• **THE TASK**:
For the records below, report how many lines include the word "nonpolar". Only the number should appear.

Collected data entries
>>>>

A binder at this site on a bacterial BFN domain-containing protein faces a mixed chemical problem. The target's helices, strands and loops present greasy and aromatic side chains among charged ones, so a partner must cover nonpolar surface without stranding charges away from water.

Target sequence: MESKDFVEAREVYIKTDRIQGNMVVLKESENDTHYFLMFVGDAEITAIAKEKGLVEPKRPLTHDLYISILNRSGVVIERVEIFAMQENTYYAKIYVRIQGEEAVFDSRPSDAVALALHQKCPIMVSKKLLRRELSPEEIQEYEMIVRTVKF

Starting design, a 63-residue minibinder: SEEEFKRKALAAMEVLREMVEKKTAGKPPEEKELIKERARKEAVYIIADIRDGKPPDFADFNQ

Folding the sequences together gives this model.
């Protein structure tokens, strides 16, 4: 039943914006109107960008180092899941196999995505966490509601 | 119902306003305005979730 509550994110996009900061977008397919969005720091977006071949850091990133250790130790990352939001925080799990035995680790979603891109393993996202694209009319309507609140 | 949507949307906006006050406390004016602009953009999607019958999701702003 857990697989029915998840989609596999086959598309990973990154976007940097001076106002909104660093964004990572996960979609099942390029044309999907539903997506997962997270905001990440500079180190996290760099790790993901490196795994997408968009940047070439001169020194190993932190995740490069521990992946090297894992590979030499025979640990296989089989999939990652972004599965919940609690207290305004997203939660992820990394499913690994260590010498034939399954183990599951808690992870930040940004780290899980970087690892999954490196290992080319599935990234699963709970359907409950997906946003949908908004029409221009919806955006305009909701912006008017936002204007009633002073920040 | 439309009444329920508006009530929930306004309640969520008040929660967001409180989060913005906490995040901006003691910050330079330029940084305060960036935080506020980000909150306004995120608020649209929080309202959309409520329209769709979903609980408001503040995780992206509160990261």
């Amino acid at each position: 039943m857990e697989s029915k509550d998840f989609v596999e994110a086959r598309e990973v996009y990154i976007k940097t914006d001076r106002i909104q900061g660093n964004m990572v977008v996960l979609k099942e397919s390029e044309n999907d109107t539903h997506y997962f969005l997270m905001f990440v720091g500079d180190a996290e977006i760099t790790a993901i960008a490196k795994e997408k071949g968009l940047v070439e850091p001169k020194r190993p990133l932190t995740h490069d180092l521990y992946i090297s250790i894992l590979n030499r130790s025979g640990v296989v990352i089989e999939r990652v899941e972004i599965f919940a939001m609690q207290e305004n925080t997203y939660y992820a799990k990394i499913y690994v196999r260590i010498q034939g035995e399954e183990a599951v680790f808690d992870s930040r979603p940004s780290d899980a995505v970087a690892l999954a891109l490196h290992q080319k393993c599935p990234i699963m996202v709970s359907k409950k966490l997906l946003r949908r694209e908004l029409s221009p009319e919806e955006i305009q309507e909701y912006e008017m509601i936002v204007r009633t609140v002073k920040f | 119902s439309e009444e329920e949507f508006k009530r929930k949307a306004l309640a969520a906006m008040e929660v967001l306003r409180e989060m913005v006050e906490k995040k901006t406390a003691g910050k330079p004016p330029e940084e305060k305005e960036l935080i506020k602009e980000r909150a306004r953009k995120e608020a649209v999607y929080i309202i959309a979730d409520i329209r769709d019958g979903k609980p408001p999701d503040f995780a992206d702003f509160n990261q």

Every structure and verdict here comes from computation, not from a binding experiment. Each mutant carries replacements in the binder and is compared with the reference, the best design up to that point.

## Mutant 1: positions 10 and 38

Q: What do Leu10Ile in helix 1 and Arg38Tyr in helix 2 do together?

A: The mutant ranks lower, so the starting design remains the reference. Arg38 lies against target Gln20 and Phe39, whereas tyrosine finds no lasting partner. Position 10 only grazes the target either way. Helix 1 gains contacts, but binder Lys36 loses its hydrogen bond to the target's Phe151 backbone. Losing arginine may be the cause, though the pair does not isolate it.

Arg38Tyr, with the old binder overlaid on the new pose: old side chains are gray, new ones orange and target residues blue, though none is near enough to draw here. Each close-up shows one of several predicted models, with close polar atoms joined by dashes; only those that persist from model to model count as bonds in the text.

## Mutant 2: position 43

<<<<
>>>>

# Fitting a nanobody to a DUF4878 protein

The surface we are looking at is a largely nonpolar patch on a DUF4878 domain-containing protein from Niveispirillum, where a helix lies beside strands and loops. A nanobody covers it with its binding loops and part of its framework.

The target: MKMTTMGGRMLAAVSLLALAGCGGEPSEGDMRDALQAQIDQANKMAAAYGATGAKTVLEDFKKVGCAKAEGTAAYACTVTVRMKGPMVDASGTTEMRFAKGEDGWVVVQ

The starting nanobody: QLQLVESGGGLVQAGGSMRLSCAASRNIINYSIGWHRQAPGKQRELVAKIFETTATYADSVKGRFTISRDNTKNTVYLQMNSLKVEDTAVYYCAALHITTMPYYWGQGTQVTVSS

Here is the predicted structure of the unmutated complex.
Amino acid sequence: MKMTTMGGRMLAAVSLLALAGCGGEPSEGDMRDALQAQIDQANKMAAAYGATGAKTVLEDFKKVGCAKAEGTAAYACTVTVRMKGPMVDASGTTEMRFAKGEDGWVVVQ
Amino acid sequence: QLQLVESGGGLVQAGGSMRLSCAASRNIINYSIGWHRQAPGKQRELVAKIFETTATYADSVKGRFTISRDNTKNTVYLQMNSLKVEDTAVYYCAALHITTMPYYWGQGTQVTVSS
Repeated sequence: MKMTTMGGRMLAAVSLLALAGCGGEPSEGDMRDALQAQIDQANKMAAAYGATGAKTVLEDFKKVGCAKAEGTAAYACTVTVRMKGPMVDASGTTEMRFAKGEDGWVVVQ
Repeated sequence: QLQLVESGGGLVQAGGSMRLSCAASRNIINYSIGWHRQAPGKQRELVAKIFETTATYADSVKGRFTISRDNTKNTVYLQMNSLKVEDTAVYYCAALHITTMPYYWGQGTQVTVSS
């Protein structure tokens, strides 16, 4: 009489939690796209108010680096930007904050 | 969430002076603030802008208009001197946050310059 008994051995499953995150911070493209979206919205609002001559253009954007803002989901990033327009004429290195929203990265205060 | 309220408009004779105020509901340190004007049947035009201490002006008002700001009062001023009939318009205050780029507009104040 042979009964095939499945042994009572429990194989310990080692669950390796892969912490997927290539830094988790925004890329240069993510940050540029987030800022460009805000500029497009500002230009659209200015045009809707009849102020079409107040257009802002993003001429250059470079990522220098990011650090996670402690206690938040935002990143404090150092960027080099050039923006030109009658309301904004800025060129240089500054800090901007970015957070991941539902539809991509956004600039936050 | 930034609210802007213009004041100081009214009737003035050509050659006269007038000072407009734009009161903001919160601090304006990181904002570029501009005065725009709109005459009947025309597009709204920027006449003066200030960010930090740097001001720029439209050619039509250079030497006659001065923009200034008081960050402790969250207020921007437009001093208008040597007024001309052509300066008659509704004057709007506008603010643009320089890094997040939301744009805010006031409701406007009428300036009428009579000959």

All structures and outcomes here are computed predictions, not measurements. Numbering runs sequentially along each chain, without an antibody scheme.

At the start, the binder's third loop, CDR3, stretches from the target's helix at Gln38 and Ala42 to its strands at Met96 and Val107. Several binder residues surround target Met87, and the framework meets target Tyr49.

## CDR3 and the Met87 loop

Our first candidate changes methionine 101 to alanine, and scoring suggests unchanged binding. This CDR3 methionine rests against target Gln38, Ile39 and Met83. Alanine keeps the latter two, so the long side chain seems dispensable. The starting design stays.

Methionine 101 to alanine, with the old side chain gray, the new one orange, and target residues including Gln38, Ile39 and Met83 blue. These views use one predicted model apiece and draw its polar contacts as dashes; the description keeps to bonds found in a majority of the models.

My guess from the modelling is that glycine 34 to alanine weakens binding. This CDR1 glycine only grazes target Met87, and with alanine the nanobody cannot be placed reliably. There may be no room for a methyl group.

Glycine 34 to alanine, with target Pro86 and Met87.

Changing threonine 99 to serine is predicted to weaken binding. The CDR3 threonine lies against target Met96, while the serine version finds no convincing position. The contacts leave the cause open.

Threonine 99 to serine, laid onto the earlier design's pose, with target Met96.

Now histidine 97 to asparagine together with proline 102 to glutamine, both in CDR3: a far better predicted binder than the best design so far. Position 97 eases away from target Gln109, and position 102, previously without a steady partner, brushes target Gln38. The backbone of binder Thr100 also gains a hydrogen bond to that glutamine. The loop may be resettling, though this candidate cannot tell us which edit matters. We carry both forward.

<<<<

• **RESULT OF THE TASK**:
2